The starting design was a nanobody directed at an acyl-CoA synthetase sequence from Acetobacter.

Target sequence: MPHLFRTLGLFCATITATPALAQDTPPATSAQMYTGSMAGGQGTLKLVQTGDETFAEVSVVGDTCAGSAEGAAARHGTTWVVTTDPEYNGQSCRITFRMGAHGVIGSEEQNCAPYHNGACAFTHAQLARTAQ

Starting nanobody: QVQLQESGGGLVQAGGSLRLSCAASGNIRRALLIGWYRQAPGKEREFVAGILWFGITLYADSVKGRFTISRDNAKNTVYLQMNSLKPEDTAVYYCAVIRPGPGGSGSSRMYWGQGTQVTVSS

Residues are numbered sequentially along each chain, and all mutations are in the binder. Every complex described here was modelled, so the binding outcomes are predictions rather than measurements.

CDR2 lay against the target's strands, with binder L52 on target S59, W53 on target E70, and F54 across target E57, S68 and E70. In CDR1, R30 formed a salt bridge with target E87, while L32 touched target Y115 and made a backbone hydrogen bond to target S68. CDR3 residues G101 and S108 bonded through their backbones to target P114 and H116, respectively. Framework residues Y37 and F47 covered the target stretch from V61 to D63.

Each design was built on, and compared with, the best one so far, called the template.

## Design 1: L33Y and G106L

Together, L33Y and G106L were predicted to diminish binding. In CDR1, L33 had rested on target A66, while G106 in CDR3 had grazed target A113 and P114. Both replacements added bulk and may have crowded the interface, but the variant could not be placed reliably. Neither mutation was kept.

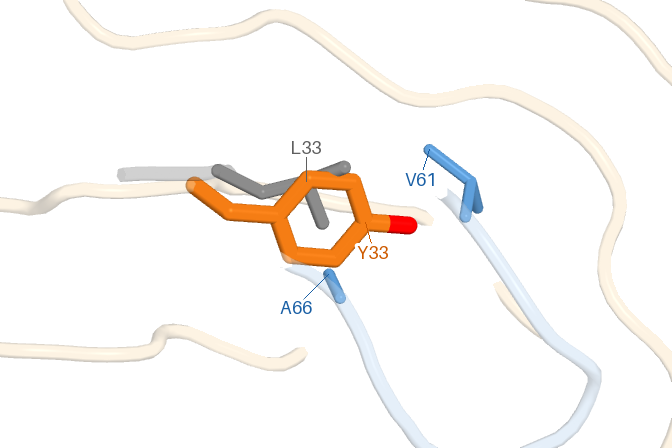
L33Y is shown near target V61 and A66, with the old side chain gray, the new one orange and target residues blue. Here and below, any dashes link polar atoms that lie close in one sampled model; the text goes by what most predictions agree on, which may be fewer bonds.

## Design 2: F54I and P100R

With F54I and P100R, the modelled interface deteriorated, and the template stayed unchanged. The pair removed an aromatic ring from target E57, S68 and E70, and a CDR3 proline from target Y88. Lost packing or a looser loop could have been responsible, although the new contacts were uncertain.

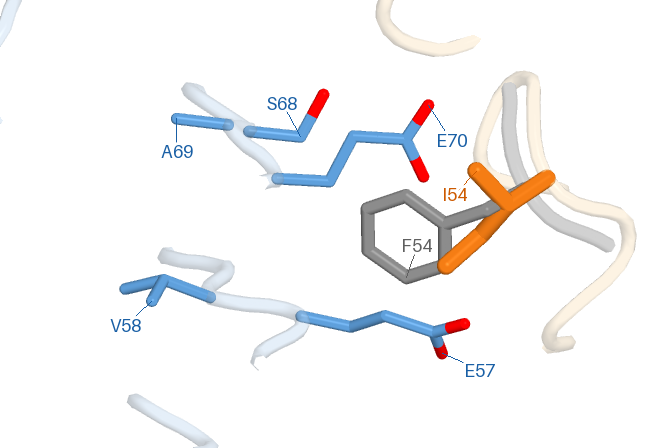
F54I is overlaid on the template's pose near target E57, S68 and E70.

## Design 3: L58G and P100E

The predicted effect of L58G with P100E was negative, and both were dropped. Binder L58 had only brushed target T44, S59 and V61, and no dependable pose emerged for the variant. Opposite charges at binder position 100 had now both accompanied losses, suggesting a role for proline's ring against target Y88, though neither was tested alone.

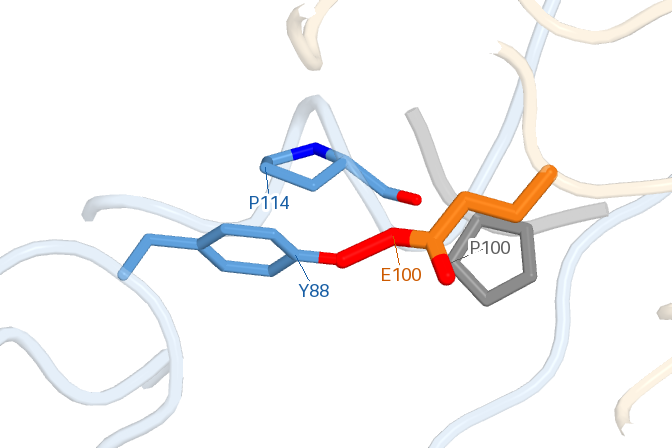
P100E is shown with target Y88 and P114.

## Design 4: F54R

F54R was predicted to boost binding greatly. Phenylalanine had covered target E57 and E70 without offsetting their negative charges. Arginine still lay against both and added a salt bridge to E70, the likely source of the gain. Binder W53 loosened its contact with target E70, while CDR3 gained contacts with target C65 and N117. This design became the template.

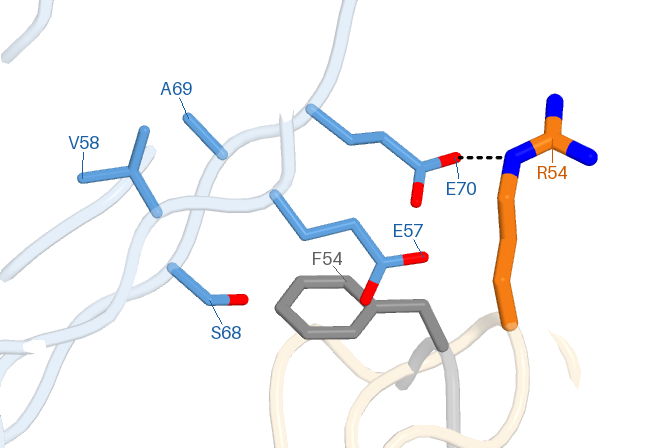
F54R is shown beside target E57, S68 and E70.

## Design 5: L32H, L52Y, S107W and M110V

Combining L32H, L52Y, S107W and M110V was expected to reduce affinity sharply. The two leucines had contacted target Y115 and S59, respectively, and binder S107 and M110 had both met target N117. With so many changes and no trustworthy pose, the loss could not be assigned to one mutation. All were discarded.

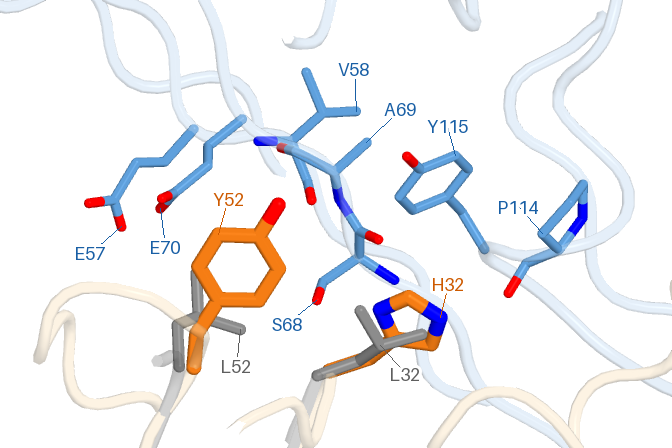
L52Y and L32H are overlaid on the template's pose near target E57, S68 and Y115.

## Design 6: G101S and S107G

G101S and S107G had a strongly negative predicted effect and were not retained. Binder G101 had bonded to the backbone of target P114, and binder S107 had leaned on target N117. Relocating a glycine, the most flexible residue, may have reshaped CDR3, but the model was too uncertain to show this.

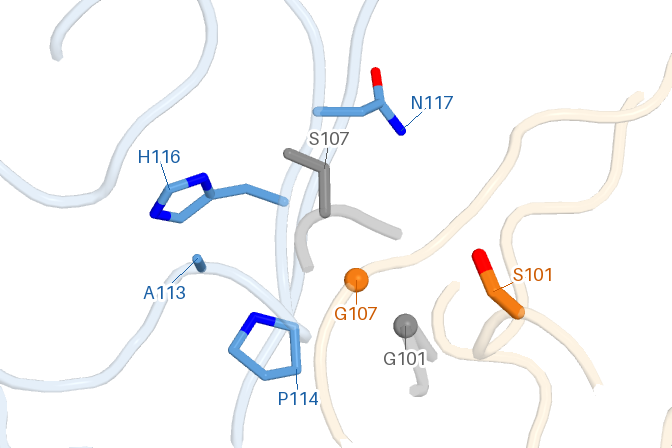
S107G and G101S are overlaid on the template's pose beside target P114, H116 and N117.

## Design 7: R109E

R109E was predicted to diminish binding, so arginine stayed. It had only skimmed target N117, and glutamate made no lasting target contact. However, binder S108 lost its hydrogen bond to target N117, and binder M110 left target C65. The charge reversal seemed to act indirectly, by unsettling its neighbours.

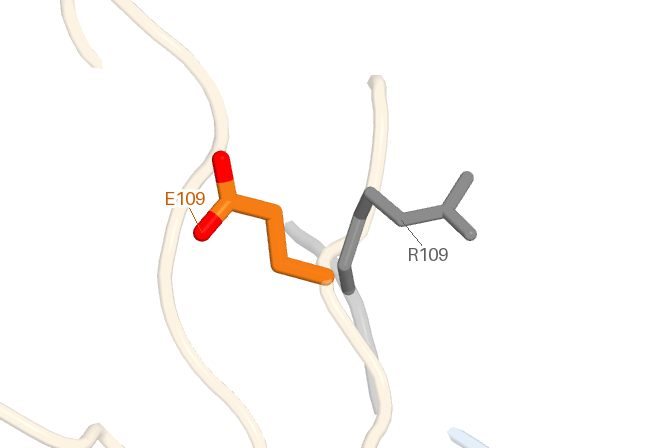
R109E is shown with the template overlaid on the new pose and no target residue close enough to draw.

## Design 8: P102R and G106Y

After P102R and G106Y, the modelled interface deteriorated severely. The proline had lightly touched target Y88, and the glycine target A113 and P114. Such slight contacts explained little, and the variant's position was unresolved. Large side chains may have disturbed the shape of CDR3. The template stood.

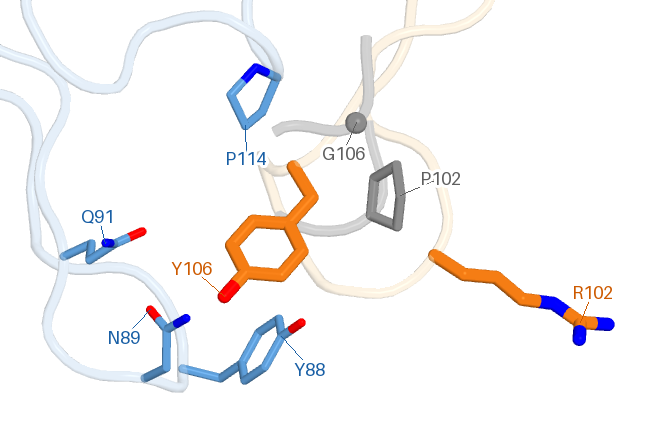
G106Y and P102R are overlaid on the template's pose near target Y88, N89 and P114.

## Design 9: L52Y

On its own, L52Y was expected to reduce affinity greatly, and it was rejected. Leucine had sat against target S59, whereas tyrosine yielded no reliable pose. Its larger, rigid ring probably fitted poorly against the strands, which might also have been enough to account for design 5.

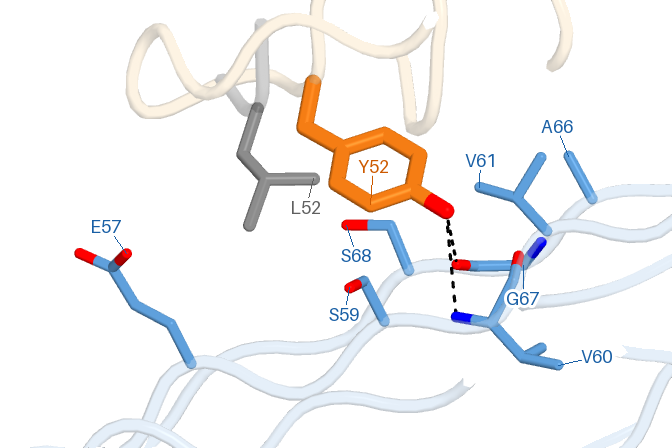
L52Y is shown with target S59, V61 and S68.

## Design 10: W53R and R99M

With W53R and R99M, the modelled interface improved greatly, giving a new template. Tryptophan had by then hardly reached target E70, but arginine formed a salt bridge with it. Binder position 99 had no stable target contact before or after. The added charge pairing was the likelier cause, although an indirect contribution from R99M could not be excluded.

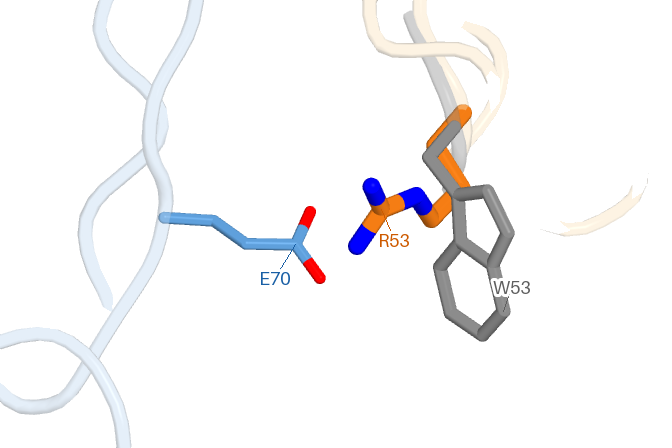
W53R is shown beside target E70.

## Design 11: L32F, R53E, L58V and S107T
________
• **WORK TO COMPLETE**:
Reproduce the material above verbatim; omit every picture.

• **ANSWER TO THIS EXERCISE**:
The starting design was a nanobody directed at an acyl-CoA synthetase sequence from Acetobacter.

Target sequence: MPHLFRTLGLFCATITATPALAQDTPPATSAQMYTGSMAGGQGTLKLVQTGDETFAEVSVVGDTCAGSAEGAAARHGTTWVVTTDPEYNGQSCRITFRMGAHGVIGSEEQNCAPYHNGACAFTHAQLARTAQ

Starting nanobody: QVQLQESGGGLVQAGGSLRLSCAASGNIRRALLIGWYRQAPGKEREFVAGILWFGITLYADSVKGRFTISRDNAKNTVYLQMNSLKPEDTAVYYCAVIRPGPGGSGSSRMYWGQGTQVTVSS

Residues are numbered sequentially along each chain, and all mutations are in the binder. Every complex described here was modelled, so the binding outcomes are predictions rather than measurements.

CDR2 lay against the target's strands, with binder L52 on target S59, W53 on target E70, and F54 across target E57, S68 and E70. In CDR1, R30 formed a salt bridge with target E87, while L32 touched target Y115 and made a backbone hydrogen bond to target S68. CDR3 residues G101 and S108 bonded through their backbones to target P114 and H116, respectively. Framework residues Y37 and F47 covered the target stretch from V61 to D63.

Each design was built on, and compared with, the best one so far, called the template.

## Design 1: L33Y and G106L

Together, L33Y and G106L were predicted to diminish binding. In CDR1, L33 had rested on target A66, while G106 in CDR3 had grazed target A113 and P114. Both replacements added bulk and may have crowded the interface, but the variant could not be placed reliably. Neither mutation was kept.

L33Y is shown near target V61 and A66, with the old side chain gray, the new one orange and target residues blue. Here and below, any dashes link polar atoms that lie close in one sampled model; the text goes by what most predictions agree on, which may be fewer bonds.

## Design 2: F54I and P100R

With F54I and P100R, the modelled interface deteriorated, and the template stayed unchanged. The pair removed an aromatic ring from target E57, S68 and E70, and a CDR3 proline from target Y88. Lost packing or a looser loop could have been responsible, although the new contacts were uncertain.

F54I is overlaid on the template's pose near target E57, S68 and E70.

## Design 3: L58G and P100E

The predicted effect of L58G with P100E was negative, and both were dropped. Binder L58 had only brushed target T44, S59 and V61, and no dependable pose emerged for the variant. Opposite charges at binder position 100 had now both accompanied losses, suggesting a role for proline's ring against target Y88, though neither was tested alone.

P100E is shown with target Y88 and P114.

## Design 4: F54R

F54R was predicted to boost binding greatly. Phenylalanine had covered target E57 and E70 without offsetting their negative charges. Arginine still lay against both and added a salt bridge to E70, the likely source of the gain. Binder W53 loosened its contact with target E70, while CDR3 gained contacts with target C65 and N117. This design became the template.

F54R is shown beside target E57, S68 and E70.

## Design 5: L32H, L52Y, S107W and M110V

Combining L32H, L52Y, S107W and M110V was expected to reduce affinity sharply. The two leucines had contacted target Y115 and S59, respectively, and binder S107 and M110 had both met target N117. With so many changes and no trustworthy pose, the loss could not be assigned to one mutation. All were discarded.

L52Y and L32H are overlaid on the template's pose near target E57, S68 and Y115.

## Design 6: G101S and S107G

G101S and S107G had a strongly negative predicted effect and were not retained. Binder G101 had bonded to the backbone of target P114, and binder S107 had leaned on target N117. Relocating a glycine, the most flexible residue, may have reshaped CDR3, but the model was too uncertain to show this.

S107G and G101S are overlaid on the template's pose beside target P114, H116 and N117.

## Design 7: R109E

R109E was predicted to diminish binding, so arginine stayed. It had only skimmed target N117, and glutamate made no lasting target contact. However, binder S108 lost its hydrogen bond to target N117, and binder M110 left target C65. The charge reversal seemed to act indirectly, by unsettling its neighbours.

R109E is shown with the template overlaid on the new pose and no target residue close enough to draw.

## Design 8: P102R and G106Y

After P102R and G106Y, the modelled interface deteriorated severely. The proline had lightly touched target Y88, and the glycine target A113 and P114. Such slight contacts explained little, and the variant's position was unresolved. Large side chains may have disturbed the shape of CDR3. The template stood.

G106Y and P102R are overlaid on the template's pose near target Y88, N89 and P114.

## Design 9: L52Y

On its own, L52Y was expected to reduce affinity greatly, and it was rejected. Leucine had sat against target S59, whereas tyrosine yielded no reliable pose. Its larger, rigid ring probably fitted poorly against the strands, which might also have been enough to account for design 5.

L52Y is shown with target S59, V61 and S68.

## Design 10: W53R and R99M

With W53R and R99M, the modelled interface improved greatly, giving a new template. Tryptophan had by then hardly reached target E70, but arginine formed a salt bridge with it. Binder position 99 had no stable target contact before or after. The added charge pairing was the likelier cause, although an indirect contribution from R99M could not be excluded.

W53R is shown beside target E70.

## Design 11: L32F, R53E, L58V and S107T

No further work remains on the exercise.